The results of the present study indicate that the mixture of natural oils was capable of reversing the nasal inflammatory response to ozone exposure in healthy human subjects in a manner that persisted for up to 18 hours. In human airway epithelial cells in culture, short duration (15 min) treatment with the mixture resulted in activation of Nrf2 and increases in the expression of several representative antioxidant genes with both rapid response and late activation profiles. The effectiveness of the short treatment duration was surprising, given the significantly longer period identified in our preliminary studies (12 hr) and utilized by others  (24 hr) to elicit robust activation of Nrf2-dependent enzyme systems using the water-soluble Nrf2 activator, sulforaphane. It may be that the oil-based preparation allows for rapid integration of the active component(s) into the cell membrane which then acts as a repository for sustained release into the cell. It will be of interest to determine if the presence of a lipid-based carrier plays a role in increasing the duration of antioxidant pathway activation. Consistent with the observed up-regulation of Nrf2-activated antioxidant genes in cultured airway epithelial cells, treatment of test subjects with the oil mixture by nasal spray induced detectable increases in nasal mucosal HO-1 gene expression. Although the easiest of the genes to assess in vivo due to its rapid- and high-responding profile, the increased expression of this gene in vivo provides support for the notion that the mechanism of action identified for the oil in the cell culture studies is associated with the protection observed in the nasal ozone intervention study.

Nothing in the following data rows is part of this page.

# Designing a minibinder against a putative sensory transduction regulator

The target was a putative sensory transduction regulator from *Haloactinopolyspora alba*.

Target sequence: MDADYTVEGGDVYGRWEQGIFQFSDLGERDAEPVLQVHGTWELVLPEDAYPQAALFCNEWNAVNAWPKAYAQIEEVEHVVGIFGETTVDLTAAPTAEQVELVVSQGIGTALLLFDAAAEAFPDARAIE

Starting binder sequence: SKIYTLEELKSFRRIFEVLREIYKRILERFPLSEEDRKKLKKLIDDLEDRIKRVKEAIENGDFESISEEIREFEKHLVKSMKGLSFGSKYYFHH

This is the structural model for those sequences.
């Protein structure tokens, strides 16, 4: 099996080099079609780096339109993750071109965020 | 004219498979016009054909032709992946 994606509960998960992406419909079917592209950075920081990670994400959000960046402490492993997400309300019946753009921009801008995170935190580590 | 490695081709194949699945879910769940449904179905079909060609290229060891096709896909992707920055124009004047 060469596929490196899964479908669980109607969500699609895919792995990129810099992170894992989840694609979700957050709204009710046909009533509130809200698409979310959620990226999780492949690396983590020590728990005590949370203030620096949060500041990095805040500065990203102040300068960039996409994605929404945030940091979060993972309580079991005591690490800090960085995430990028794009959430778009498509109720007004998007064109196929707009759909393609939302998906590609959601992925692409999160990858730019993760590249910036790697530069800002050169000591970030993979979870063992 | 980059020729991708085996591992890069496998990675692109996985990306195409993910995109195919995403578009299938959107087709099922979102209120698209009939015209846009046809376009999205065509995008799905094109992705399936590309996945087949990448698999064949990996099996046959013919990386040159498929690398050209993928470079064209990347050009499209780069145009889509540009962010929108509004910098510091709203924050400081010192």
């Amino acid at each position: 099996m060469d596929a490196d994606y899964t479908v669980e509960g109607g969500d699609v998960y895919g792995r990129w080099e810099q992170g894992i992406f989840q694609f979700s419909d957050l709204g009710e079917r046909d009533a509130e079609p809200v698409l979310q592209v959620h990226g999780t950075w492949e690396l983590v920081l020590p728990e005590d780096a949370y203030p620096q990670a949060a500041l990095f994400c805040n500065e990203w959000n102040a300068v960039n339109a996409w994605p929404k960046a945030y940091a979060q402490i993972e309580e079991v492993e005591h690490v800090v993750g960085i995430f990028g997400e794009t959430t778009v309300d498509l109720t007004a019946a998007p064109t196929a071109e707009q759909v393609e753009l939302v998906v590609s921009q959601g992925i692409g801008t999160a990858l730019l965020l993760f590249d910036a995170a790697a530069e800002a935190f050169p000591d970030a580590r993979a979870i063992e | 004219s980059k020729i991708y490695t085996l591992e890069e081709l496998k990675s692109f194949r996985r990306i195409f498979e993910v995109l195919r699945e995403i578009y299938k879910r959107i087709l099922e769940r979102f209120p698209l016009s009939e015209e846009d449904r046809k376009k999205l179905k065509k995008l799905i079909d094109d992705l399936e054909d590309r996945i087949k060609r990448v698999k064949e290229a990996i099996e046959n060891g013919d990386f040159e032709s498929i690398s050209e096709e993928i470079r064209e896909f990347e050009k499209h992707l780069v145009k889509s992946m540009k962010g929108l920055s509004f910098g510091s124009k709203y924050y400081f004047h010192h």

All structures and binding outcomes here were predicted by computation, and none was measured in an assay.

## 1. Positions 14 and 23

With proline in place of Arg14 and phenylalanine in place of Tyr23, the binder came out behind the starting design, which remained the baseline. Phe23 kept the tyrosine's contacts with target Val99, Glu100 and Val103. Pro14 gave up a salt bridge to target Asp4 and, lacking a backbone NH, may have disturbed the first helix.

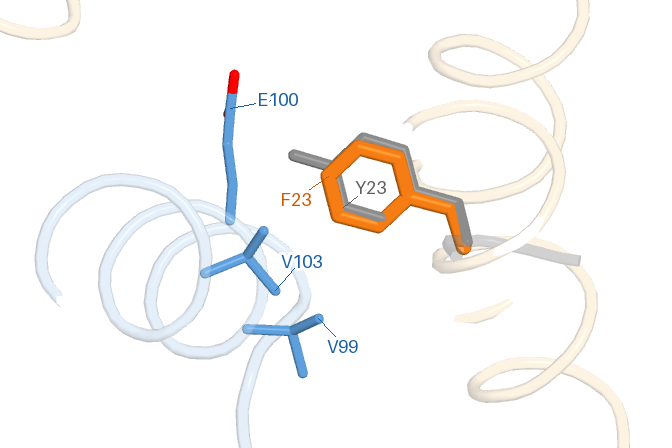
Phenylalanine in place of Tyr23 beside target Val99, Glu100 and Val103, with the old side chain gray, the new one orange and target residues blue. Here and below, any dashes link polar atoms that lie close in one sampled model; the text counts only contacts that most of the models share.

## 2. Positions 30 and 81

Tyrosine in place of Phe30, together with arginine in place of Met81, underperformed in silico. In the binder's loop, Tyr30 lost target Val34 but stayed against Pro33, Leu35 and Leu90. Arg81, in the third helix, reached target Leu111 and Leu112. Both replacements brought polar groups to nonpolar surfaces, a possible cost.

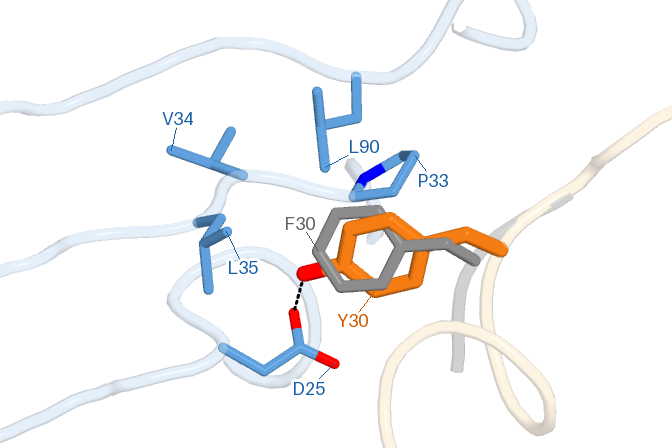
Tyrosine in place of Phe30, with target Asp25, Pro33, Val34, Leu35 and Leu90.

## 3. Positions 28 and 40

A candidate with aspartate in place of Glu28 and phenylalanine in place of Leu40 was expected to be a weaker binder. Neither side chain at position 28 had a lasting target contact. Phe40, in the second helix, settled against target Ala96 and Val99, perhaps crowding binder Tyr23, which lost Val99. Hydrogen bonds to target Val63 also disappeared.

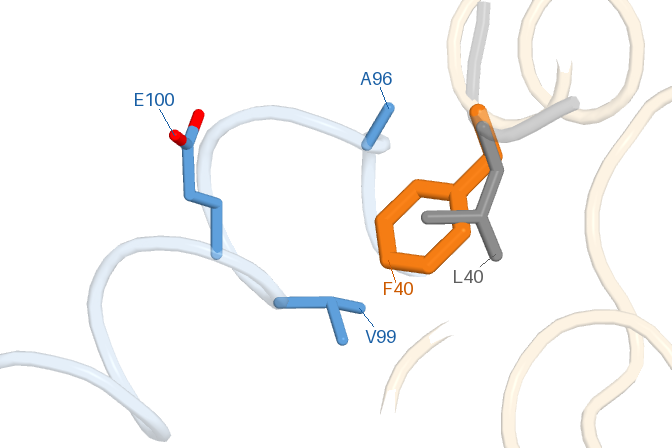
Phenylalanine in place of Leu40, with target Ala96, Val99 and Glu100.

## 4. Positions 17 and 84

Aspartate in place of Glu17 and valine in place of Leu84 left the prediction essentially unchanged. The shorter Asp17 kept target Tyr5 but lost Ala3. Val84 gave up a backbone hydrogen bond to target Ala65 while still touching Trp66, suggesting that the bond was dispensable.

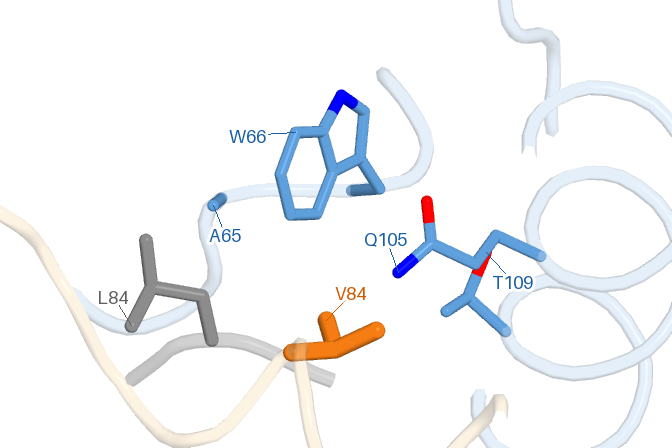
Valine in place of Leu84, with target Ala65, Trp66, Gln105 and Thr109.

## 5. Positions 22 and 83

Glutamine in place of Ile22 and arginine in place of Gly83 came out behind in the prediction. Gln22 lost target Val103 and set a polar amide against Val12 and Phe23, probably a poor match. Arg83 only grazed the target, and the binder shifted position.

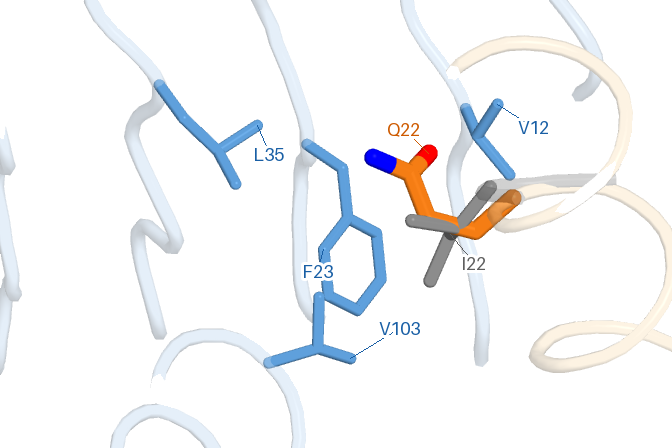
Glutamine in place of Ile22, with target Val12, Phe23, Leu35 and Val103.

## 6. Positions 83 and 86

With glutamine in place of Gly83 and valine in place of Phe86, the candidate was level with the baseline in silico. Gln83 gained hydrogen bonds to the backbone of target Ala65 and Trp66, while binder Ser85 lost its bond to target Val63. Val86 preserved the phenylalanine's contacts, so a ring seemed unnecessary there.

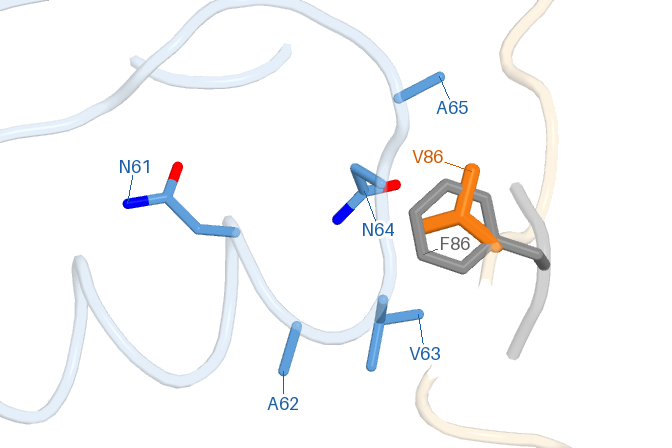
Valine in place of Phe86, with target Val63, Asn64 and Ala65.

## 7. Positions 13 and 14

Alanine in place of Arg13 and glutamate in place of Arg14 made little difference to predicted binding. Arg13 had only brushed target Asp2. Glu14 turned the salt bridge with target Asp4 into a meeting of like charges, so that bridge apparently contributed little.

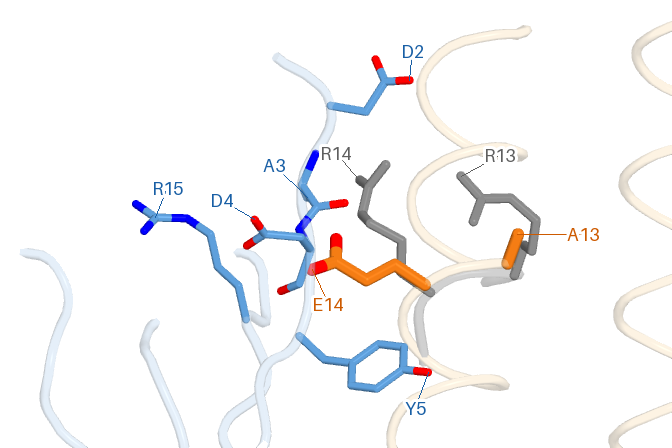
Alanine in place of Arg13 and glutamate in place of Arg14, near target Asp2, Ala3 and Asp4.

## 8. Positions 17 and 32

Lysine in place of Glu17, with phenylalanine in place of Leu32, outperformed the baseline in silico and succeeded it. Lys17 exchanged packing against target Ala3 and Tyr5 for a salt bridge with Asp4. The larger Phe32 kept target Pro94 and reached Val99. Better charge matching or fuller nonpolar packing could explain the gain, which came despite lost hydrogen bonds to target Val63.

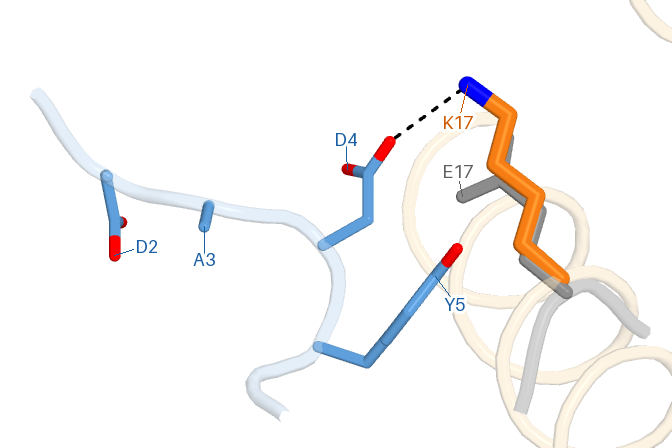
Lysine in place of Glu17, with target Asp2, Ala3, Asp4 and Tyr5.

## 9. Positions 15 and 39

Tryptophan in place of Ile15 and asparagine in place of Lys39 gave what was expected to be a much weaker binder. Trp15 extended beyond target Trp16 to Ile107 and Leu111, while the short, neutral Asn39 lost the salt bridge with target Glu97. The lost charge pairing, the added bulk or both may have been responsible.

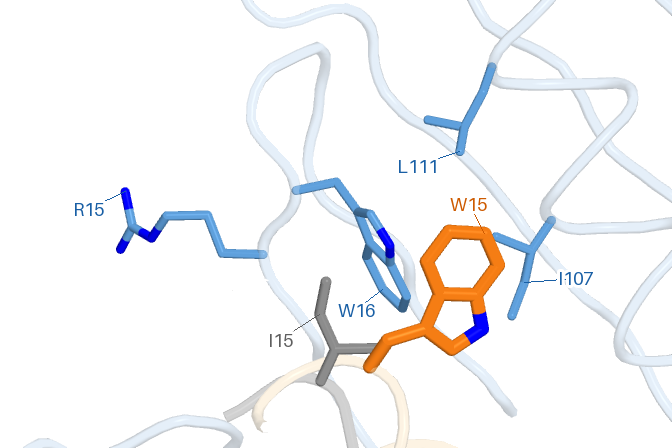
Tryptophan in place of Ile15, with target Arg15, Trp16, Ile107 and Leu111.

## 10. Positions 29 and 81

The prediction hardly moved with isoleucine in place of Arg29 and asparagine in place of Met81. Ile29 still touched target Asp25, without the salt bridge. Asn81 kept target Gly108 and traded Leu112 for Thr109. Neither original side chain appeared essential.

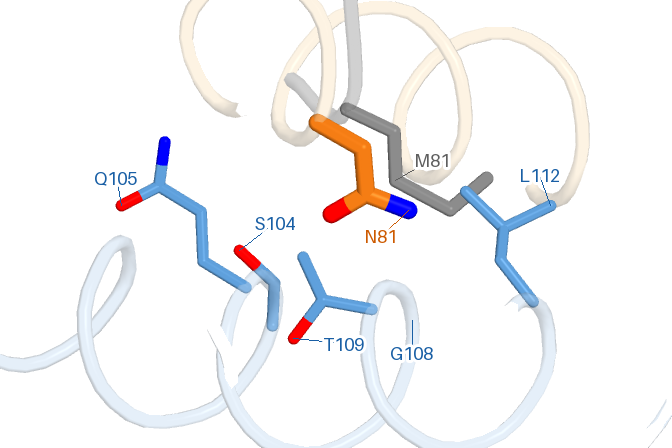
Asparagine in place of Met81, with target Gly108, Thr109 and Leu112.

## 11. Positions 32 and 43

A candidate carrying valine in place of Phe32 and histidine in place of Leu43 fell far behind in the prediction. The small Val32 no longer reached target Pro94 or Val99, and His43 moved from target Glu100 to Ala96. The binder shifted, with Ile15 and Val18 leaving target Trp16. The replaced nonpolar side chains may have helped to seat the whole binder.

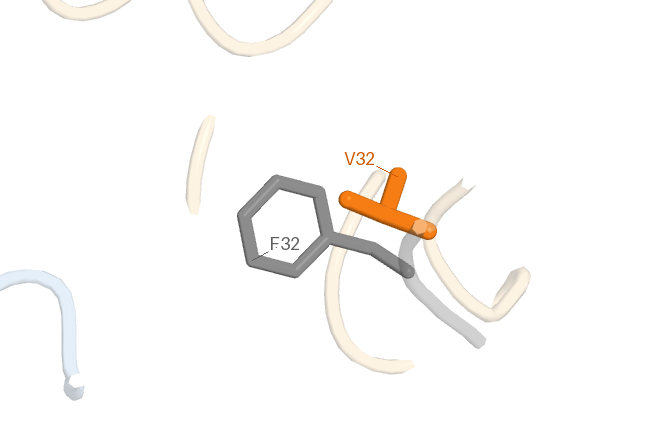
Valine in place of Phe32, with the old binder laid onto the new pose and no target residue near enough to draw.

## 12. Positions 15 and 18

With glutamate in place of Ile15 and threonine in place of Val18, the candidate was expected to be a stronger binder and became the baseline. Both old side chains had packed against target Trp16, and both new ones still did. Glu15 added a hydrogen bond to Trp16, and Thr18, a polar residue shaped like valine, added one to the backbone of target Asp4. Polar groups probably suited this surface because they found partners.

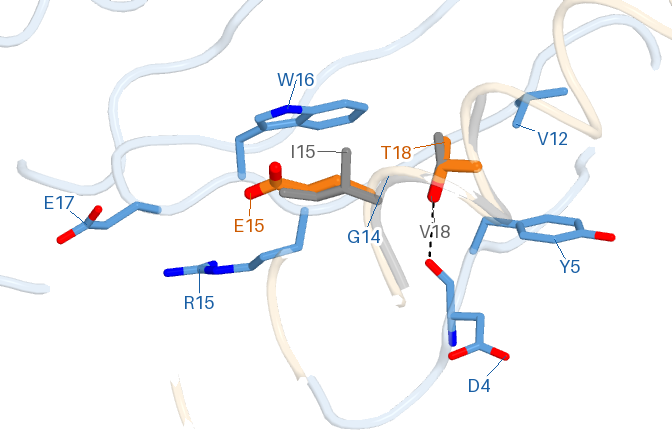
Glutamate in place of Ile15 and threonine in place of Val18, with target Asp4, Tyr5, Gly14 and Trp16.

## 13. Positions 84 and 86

Although seemingly unrelated in terms of their sources and the nature of their interactions with the respiratory system, many environmental challenges share the development of cellular oxidative stress as a common pathway for cell activation, inflammation and, in some cases, cytotoxicity. Such challenges include virus and bacterial infection [10, 63], allergen challenge , and exposure to common gaseous and particulate air pollutants [65, 66], tobacco smoke , and bacterial endotoxin . It is important to note that many of these diverse exposures occur in combination and may synergize to produce greatly amplified responses within epithelial cells of the respiratory tract. For example, in a study of human bronchial epithelial cells in culture, it was observed that the consequences of oxidant stress induced by the oxidant pollutants ozone or nitrogen dioxide in combination with rhinovirus infection resulted in release of the proinflammatory mediator, IL-8, at levels as much as 2.5-fold greater than those predicted by the individual exposures . Thus, targeting oxidant-driven pathways leading to inflammatory responses in the upper respiratory tract may offer a means to provide cytoprotection against a range of environmental challenges to those tissues. Such antioxidant strategies may be especially beneficial in individuals who have reduced or absent phase II enzyme activity, as may result from certain genetic polymorphisms. Furthermore, the unique mechanisms of action afforded by natural oil-derived preparations may offer opportunities to broaden therapeutic approaches for those individuals who are poorly responsive to current treatments.